Menurutnya temuan tersebut cukup menggembirakan karena pihaknya bersama tim menemukan jenis katak kecil, kadal serasah dan ular hijau viper yang berbisa yang biasanya ditemukan di hutan kini hidup di Kampus Unej.

"Penemuan katak kecil (Occidozyga sumatrana) di wilayah Kampus Unej patut disambut gembira karena keberadaan katak berukuran maksimal 1 cm itu menandakan bahwa kondisi alam kampus tersebut, khususnya kondisi airnya tergolong baik," katanya.

Ia menjelaskan hewan amfibi seperti katak hidupnya sangat tergantung pada air karena sebagian besar daur hidup dan proses reproduksinya ada di air, sehingga penemuan katak kecil itu membuktikan bahwa kualitas air di wilayah Kampus Unej tergolong baik.

"Jika kondisi air di suatu wilayah tercemar, maka yang pertama kali terkena dampaknya adalah hewan amfibi. Apalagi untuk katak kecil yang kulitnya sangat sensitif teradap perubahan kualitas air," ujarnya.

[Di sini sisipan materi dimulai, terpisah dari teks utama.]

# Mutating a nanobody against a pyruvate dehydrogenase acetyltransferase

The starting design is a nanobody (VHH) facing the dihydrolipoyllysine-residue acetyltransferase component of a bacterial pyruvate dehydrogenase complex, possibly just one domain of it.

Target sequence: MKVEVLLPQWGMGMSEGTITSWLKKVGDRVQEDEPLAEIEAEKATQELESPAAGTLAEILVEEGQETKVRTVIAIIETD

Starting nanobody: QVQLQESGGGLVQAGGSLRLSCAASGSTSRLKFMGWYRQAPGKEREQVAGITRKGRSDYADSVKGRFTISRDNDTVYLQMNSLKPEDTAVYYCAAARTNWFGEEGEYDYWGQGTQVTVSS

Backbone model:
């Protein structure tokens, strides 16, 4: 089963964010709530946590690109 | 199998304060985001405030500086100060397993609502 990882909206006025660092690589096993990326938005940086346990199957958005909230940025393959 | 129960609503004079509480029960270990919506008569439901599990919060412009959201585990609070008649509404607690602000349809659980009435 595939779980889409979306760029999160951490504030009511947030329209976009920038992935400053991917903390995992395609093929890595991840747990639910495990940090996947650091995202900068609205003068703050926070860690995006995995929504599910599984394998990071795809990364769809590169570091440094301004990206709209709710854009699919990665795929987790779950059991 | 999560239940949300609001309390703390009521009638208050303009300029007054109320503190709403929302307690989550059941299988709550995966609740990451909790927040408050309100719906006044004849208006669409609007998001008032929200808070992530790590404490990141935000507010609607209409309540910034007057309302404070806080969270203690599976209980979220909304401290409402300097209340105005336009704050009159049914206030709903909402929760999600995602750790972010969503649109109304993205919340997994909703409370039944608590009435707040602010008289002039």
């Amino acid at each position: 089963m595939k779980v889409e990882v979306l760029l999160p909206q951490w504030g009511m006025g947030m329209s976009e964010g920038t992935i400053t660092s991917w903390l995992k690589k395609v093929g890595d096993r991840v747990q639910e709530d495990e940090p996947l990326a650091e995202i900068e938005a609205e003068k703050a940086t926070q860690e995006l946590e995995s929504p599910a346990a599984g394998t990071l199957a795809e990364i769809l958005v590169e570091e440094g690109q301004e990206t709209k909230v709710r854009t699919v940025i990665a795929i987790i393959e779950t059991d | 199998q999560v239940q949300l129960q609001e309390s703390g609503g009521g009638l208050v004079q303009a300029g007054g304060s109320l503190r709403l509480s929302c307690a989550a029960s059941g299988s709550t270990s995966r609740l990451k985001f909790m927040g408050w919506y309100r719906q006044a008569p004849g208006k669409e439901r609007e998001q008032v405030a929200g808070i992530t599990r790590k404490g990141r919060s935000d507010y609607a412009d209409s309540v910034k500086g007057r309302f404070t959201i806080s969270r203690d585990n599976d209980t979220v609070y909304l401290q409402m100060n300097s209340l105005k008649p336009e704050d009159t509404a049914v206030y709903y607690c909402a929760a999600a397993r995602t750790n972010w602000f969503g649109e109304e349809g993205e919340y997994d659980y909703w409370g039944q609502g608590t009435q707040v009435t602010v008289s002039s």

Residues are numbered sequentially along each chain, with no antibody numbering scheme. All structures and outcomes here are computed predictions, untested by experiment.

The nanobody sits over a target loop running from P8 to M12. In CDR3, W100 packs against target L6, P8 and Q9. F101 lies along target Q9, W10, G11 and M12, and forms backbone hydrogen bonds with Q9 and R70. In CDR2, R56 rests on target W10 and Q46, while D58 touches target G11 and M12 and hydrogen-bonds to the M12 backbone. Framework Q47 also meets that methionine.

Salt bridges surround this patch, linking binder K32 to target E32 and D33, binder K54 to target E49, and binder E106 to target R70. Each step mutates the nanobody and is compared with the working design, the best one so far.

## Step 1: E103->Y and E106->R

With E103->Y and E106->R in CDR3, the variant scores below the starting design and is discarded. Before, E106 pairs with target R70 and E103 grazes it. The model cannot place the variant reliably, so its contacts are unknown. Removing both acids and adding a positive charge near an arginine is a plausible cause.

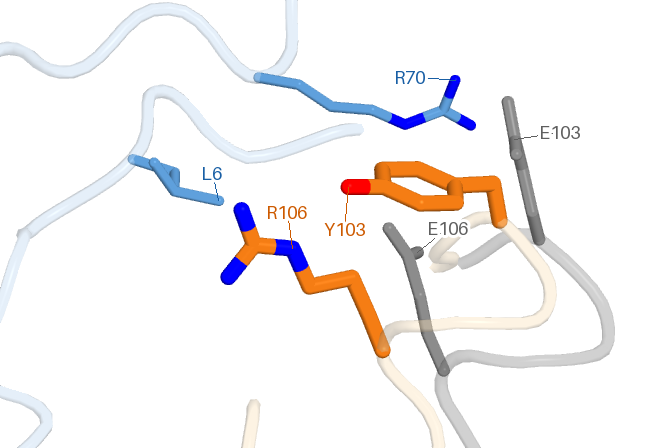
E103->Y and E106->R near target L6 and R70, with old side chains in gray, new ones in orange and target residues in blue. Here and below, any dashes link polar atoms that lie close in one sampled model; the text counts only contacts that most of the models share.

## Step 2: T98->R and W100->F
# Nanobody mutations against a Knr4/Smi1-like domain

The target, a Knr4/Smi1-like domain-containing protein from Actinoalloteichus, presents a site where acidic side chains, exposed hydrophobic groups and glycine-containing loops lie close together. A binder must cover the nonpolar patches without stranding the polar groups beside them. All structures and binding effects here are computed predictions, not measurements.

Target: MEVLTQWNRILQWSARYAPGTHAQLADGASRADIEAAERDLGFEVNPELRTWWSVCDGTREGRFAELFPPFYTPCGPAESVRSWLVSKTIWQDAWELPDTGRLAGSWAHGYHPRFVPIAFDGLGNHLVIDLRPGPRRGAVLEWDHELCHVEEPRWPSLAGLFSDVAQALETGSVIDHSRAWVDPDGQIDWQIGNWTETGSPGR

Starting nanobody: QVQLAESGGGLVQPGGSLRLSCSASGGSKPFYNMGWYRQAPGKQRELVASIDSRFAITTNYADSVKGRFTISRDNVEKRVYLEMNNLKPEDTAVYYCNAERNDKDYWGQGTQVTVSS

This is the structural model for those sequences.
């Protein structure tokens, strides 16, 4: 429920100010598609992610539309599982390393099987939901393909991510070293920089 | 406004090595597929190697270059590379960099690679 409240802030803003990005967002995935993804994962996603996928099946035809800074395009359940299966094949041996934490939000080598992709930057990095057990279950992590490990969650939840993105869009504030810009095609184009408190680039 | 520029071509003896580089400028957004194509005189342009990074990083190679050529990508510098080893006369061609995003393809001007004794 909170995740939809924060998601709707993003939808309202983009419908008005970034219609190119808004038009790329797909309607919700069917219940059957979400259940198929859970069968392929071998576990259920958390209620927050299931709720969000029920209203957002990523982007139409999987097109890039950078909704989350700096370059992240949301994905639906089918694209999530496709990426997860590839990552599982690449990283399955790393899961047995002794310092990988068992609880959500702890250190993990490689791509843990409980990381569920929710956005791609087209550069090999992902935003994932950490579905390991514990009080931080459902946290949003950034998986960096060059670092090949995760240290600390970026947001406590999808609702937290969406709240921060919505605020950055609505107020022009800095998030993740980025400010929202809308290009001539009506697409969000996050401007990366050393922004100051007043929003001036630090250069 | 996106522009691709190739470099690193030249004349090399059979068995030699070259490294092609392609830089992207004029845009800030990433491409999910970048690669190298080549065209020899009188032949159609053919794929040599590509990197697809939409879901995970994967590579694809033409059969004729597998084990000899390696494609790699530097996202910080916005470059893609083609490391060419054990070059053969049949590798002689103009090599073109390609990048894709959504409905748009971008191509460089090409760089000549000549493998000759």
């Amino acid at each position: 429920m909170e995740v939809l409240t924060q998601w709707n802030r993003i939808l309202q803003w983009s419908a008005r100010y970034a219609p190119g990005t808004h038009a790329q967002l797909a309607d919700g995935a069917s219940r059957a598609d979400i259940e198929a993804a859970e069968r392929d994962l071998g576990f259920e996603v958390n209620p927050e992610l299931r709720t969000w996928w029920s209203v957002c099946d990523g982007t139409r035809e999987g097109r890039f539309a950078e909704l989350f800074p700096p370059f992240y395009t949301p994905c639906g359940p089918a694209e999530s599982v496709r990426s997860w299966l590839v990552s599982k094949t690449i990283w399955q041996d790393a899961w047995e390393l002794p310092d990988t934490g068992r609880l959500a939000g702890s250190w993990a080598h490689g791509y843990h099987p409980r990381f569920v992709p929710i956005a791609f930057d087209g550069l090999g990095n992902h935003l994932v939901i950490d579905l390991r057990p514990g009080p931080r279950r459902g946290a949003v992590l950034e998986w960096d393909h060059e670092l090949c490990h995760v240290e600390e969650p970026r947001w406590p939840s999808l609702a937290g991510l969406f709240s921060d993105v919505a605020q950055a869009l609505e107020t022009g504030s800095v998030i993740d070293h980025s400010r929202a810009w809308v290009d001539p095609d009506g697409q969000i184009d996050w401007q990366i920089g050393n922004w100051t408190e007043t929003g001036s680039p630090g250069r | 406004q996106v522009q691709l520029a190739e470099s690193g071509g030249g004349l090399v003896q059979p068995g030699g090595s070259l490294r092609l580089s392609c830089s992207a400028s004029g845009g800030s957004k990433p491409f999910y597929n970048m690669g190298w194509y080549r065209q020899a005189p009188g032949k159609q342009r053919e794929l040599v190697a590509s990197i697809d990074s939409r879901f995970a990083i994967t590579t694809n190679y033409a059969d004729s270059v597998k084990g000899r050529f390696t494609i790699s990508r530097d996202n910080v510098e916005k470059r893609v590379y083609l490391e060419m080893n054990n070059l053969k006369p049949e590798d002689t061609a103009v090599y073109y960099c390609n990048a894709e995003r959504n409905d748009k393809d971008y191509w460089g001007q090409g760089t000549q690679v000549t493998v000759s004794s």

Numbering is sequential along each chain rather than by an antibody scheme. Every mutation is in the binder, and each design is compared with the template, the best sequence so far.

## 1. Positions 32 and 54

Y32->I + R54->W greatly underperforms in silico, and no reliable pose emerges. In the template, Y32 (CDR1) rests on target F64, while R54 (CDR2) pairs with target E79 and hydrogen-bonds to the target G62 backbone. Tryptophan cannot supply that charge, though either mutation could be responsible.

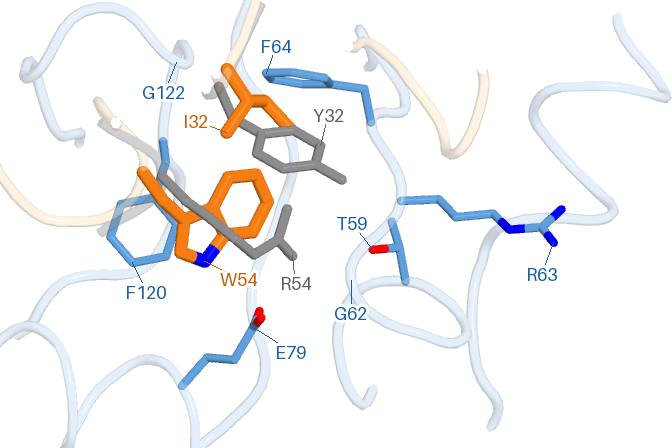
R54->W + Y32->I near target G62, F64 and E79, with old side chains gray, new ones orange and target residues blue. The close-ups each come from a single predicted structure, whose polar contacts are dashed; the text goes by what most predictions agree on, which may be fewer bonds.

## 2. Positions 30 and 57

Agung mengatakan keberadaan hewan amfibi dan reptil di Kampus Unej yang beraneka ragam menunjukkan keberhasilan kampus setempat menjaga kelestarian wilayahnya karena pada umumnya hewan amfibi dan reptil mendiami satu daerah tertentu saja selama hidupnya, sehingga berbeda dengan hewan lain yang mampu berimigrasi.

"Jika di dalam satu wilayah hewan amfibi dan reptilnya berkembang biak dengan baik, maka kelestarian wilayah tersebut terjaga dengan baik dari waktu ke waktu," katanya.

Ia menjelaskan jika sebuah daerah kondisi alamnya rusak maka amfibi dan reptil yang paling rentan punah mengingat mereka tidak bisa pindah ke daerah lain, berbeda dengan burung yang bisa berimigrasi, salah satu contohnya penemuan kadal serasah yang jarang ditemukan di daerah lain.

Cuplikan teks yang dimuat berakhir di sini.